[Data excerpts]

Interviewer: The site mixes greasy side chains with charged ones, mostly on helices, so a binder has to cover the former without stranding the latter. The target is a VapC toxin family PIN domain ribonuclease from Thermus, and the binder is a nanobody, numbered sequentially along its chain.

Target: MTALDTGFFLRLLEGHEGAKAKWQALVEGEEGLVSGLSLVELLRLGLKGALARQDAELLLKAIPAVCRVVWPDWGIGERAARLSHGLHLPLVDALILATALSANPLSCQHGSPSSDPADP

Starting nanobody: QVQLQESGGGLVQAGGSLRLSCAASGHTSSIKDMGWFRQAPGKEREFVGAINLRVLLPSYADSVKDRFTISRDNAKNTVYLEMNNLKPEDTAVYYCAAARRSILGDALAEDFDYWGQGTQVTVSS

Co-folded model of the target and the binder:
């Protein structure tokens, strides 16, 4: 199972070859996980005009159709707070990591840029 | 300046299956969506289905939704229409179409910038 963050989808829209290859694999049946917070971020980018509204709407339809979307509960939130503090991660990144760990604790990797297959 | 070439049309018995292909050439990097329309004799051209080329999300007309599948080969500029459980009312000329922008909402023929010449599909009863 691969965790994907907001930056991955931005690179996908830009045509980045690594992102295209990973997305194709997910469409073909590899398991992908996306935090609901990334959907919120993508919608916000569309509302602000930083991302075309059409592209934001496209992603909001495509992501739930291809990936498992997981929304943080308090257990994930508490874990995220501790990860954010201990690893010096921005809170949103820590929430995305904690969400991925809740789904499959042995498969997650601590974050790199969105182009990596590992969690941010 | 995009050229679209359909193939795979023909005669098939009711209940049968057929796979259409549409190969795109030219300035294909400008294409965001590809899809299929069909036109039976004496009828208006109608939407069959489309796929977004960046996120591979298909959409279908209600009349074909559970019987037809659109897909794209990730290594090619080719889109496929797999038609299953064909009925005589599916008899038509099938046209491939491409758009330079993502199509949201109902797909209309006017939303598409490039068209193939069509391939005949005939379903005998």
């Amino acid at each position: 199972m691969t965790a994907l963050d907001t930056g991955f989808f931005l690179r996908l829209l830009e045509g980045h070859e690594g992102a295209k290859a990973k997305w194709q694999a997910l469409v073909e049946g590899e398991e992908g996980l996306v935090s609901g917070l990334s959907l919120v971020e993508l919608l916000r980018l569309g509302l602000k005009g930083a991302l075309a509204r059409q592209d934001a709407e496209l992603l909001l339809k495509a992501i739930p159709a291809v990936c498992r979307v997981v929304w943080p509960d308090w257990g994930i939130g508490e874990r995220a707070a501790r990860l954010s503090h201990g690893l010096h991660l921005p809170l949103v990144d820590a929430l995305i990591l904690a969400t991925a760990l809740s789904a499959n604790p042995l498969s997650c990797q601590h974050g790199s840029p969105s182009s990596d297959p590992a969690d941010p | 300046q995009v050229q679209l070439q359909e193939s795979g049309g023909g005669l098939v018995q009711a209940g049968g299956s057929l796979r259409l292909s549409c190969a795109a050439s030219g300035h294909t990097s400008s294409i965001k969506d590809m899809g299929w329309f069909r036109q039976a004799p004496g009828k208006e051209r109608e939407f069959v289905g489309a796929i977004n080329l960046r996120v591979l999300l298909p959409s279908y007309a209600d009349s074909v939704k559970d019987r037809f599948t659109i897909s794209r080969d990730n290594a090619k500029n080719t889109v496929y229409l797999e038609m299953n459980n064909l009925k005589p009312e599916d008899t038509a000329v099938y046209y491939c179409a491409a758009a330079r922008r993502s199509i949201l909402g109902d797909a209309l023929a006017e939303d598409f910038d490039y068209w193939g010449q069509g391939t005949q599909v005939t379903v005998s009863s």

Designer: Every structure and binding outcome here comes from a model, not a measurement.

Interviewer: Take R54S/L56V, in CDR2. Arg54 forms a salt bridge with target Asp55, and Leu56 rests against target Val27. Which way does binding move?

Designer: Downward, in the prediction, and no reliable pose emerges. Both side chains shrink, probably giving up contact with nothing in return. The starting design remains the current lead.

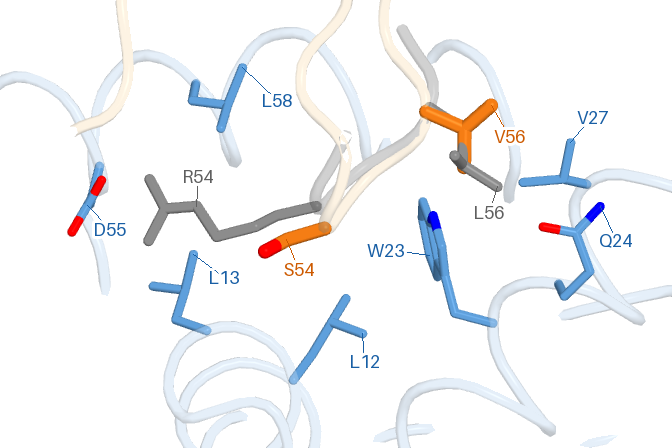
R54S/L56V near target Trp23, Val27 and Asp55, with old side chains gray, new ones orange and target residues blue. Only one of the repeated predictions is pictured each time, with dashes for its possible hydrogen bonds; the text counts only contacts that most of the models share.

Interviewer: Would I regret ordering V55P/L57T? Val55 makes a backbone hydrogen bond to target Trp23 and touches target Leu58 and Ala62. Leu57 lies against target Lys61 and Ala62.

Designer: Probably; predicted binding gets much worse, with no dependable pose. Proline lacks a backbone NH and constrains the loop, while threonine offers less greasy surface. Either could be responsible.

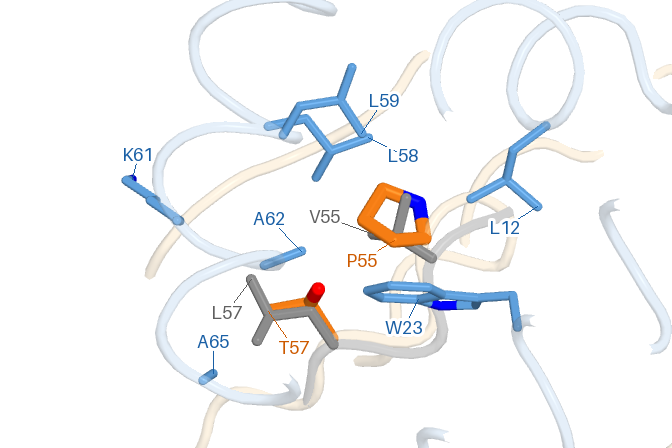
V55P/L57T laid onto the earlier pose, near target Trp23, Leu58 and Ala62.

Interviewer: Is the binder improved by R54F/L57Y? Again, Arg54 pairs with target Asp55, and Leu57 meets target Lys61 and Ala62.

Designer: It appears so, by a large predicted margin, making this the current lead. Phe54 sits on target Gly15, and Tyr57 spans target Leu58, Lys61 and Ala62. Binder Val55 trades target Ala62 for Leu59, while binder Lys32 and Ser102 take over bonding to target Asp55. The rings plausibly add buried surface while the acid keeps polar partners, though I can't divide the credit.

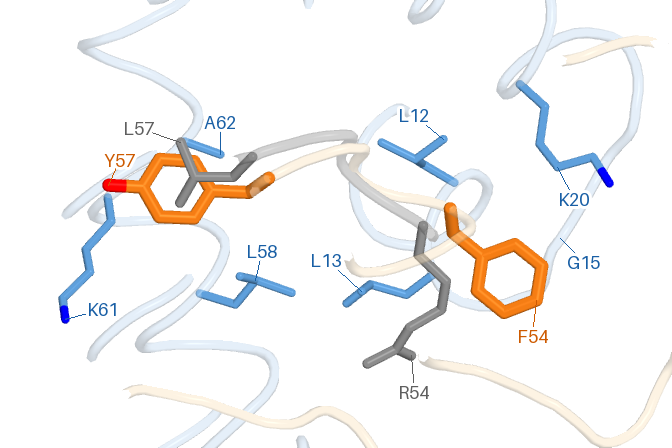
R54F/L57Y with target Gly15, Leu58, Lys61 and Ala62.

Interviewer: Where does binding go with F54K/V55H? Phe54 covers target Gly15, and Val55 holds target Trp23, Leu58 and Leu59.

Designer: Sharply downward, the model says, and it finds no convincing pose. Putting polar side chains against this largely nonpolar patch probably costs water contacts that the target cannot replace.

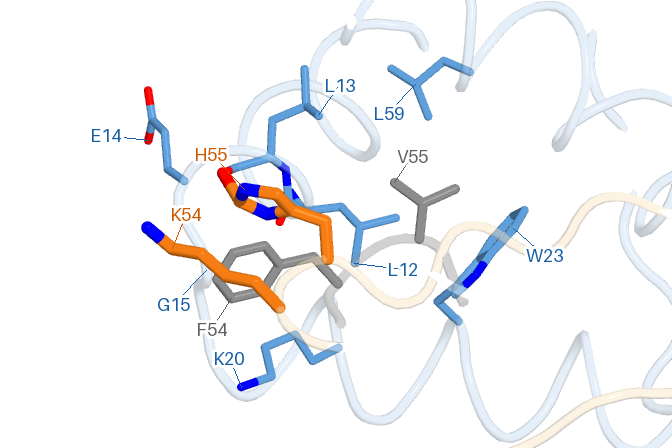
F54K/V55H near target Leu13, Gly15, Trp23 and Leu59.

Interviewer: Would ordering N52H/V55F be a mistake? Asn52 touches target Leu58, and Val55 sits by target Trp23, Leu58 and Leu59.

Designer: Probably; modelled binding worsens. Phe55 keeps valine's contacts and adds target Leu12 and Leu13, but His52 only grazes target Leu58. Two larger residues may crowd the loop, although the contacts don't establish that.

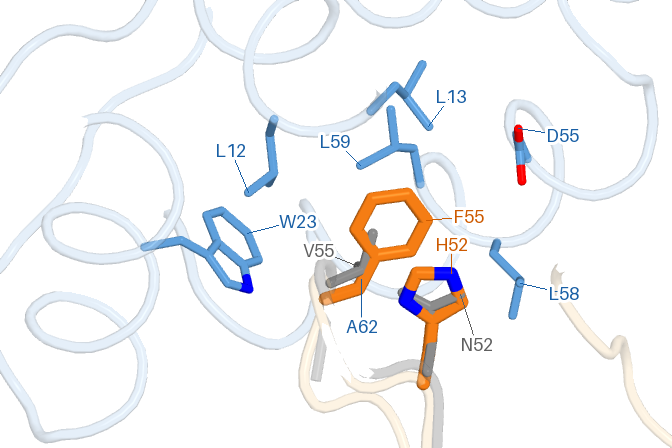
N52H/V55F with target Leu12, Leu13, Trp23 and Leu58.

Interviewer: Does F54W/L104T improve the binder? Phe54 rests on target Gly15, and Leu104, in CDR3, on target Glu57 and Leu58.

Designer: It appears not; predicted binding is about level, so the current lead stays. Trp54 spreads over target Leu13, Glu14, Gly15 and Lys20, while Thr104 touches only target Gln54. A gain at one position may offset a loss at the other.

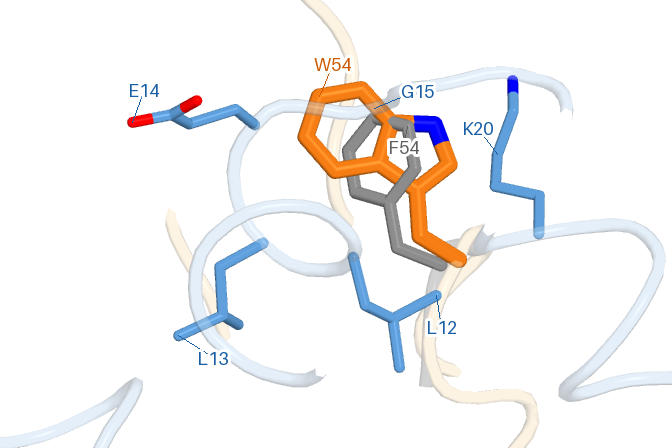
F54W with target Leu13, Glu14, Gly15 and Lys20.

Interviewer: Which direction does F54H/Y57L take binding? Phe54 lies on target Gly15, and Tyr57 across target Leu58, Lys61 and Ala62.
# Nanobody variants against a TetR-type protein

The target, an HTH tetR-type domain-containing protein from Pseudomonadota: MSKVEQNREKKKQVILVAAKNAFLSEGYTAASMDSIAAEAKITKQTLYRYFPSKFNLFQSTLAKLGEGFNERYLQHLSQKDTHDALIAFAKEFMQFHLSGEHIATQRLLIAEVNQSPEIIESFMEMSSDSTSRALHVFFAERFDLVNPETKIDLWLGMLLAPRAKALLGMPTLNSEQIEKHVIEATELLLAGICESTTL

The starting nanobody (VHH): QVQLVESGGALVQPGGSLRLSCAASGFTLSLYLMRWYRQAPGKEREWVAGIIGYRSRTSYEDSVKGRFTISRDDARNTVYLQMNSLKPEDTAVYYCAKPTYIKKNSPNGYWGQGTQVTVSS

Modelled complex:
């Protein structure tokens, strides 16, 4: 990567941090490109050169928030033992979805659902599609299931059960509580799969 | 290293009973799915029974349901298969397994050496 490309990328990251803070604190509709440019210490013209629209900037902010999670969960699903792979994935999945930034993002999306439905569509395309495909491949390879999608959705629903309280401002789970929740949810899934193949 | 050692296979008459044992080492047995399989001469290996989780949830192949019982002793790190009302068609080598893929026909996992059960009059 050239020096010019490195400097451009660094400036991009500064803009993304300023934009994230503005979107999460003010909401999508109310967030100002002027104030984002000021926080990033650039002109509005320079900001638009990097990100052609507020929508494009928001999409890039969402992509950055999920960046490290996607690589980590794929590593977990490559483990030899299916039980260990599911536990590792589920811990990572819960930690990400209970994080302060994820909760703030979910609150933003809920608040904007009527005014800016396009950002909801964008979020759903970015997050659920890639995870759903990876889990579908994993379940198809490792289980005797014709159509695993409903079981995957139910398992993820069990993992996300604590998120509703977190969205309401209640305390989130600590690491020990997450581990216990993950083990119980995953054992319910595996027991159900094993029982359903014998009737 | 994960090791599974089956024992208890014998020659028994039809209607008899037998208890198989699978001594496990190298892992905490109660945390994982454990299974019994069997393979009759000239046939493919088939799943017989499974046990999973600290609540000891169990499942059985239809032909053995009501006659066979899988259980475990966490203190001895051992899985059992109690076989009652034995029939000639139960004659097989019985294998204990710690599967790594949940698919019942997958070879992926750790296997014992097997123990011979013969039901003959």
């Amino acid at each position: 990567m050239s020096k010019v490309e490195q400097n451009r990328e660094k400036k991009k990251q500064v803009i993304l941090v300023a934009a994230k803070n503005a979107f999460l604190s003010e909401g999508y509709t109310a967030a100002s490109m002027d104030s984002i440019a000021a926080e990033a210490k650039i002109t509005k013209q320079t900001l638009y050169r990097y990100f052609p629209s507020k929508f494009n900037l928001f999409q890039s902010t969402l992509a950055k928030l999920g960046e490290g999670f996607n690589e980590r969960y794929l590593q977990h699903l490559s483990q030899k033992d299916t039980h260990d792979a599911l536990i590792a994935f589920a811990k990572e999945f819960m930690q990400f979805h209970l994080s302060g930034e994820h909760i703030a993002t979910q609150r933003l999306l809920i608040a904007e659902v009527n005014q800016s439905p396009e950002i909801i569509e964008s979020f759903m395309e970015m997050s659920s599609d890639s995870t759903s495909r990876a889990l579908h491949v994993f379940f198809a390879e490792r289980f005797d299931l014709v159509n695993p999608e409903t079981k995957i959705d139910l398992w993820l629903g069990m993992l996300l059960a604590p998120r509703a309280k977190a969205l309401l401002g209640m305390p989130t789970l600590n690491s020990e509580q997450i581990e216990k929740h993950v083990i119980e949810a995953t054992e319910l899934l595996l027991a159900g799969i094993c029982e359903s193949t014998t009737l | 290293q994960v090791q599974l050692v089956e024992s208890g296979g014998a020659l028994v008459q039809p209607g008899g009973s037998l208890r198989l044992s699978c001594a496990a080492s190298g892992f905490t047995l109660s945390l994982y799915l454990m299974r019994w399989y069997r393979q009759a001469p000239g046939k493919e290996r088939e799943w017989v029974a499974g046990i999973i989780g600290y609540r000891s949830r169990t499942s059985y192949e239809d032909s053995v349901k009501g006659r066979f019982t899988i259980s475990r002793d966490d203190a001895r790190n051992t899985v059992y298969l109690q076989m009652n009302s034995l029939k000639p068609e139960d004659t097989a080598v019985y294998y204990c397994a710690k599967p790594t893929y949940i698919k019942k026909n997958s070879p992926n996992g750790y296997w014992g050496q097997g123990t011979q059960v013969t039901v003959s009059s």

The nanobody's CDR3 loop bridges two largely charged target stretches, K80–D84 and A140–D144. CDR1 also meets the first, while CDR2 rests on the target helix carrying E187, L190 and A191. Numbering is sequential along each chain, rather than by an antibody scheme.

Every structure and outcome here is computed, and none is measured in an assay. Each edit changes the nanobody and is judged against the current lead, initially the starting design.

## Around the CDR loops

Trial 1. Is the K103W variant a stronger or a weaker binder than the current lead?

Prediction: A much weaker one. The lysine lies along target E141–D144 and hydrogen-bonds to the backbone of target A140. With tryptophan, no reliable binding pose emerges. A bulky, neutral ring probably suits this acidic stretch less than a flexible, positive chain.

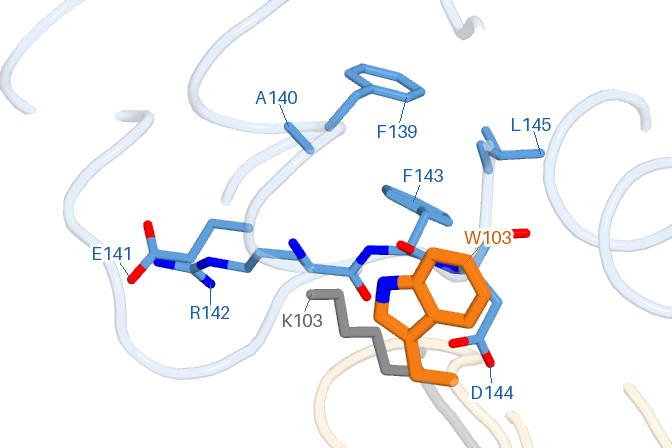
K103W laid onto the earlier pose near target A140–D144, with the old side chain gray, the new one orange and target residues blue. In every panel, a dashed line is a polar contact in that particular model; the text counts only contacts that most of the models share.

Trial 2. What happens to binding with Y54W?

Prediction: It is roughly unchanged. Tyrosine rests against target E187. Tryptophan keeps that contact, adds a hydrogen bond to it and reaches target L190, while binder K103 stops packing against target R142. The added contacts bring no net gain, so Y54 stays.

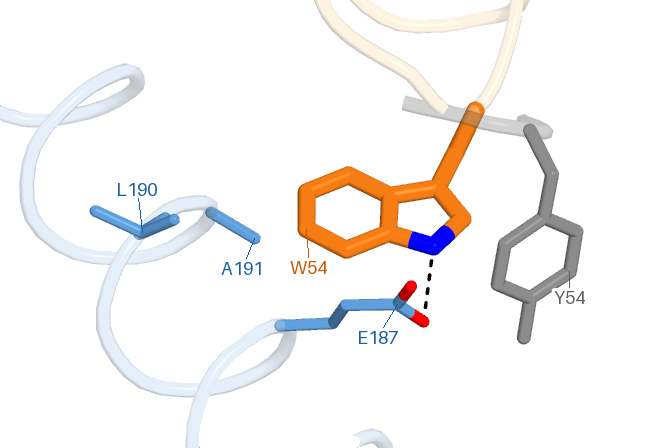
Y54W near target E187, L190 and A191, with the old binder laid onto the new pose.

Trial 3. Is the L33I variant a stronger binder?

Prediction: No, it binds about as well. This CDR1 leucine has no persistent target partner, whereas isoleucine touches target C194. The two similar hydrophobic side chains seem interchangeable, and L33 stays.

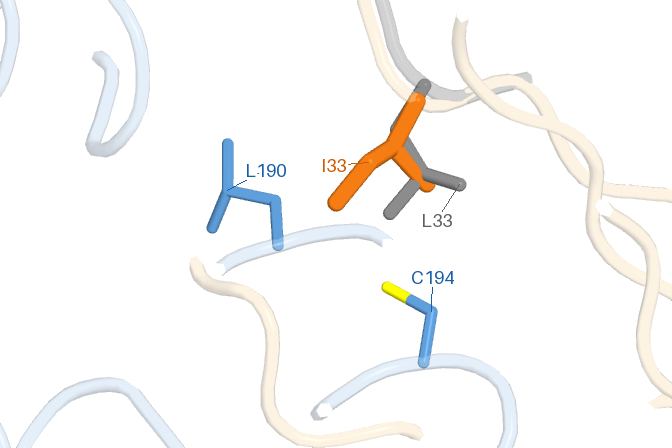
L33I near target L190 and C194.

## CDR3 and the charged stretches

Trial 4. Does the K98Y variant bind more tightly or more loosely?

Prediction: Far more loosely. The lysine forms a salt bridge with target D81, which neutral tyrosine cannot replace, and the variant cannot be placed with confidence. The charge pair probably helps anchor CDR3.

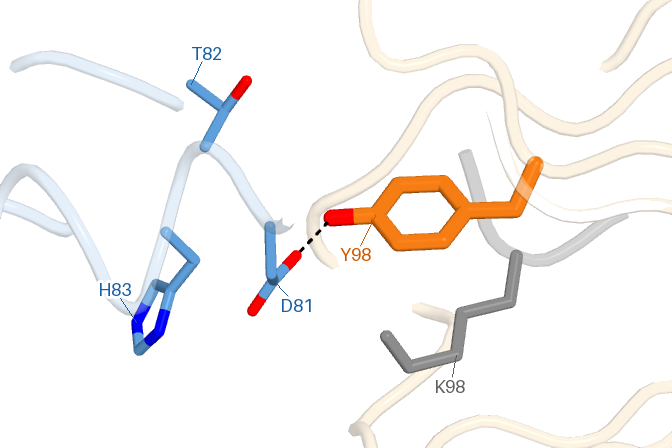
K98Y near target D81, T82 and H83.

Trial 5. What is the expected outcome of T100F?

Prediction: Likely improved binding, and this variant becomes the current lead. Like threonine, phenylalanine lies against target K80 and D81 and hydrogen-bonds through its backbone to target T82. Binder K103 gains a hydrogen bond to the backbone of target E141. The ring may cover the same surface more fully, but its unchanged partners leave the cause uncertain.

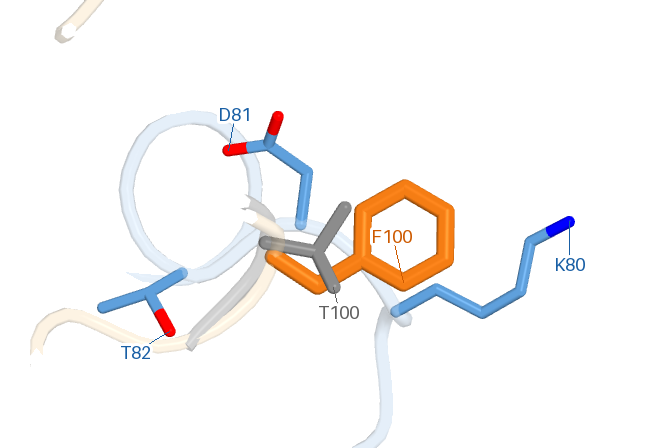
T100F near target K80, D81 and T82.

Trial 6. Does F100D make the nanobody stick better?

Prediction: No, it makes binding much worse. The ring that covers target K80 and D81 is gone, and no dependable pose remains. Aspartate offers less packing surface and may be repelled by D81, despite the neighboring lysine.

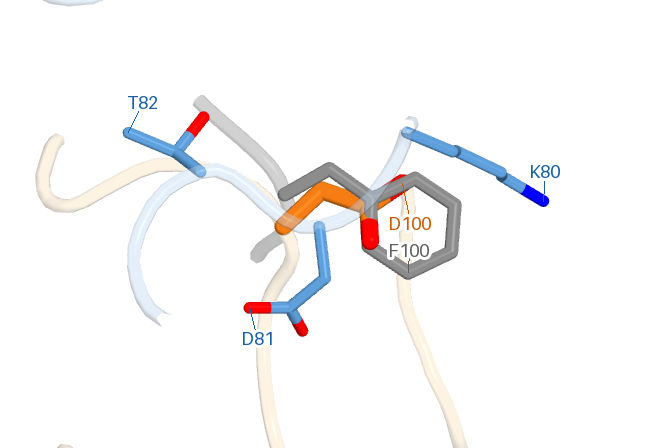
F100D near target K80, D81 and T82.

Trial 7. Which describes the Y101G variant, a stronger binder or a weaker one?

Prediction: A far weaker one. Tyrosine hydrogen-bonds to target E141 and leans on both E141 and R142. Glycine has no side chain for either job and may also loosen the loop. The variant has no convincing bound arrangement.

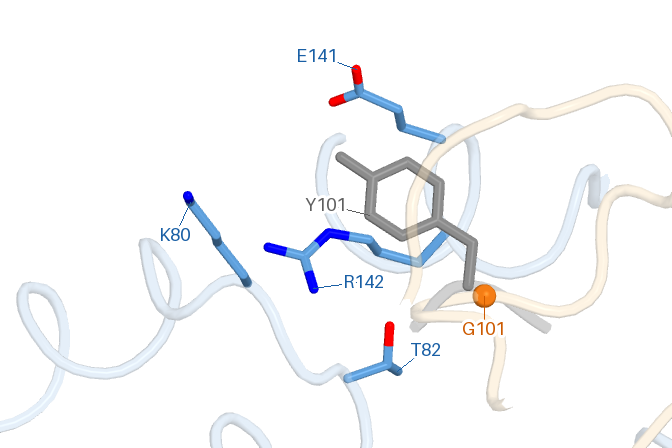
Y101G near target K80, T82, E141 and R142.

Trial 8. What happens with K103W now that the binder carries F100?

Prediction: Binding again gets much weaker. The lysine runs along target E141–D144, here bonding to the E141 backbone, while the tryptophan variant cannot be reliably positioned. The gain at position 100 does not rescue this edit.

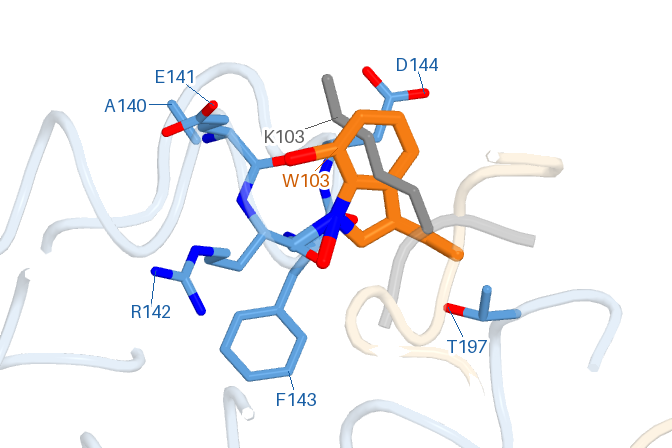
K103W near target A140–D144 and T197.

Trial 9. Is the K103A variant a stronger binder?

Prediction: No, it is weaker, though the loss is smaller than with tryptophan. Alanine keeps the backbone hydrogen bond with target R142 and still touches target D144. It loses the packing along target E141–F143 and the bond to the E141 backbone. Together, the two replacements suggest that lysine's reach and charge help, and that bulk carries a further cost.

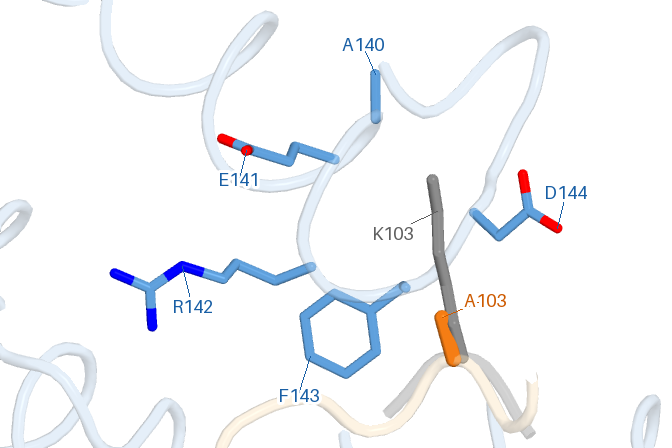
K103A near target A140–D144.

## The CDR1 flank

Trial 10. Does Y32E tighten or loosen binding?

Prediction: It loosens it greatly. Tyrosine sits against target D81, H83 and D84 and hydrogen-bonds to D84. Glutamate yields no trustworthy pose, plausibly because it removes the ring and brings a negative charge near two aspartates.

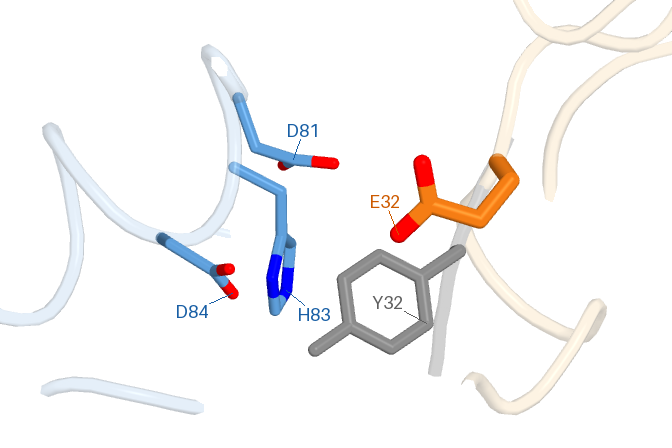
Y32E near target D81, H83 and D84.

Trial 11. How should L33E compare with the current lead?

**DIRECTIONS FOR THIS TASK**: Look above for the line with "Y54W near target", then print it and each line after it down to and including the line with "Trial 4. Does". Leave out the pictures and keep the wording exact.

**WRITTEN RESPONSE**:
Y54W near target E187, L190 and A191, with the old binder laid onto the new pose.

Trial 3. Is the L33I variant a stronger binder?

Prediction: No, it binds about as well. This CDR1 leucine has no persistent target partner, whereas isoleucine touches target C194. The two similar hydrophobic side chains seem interchangeable, and L33 stays.

L33I near target L190 and C194.

## CDR3 and the charged stretches

Trial 4. Does the K98Y variant bind more tightly or more loosely?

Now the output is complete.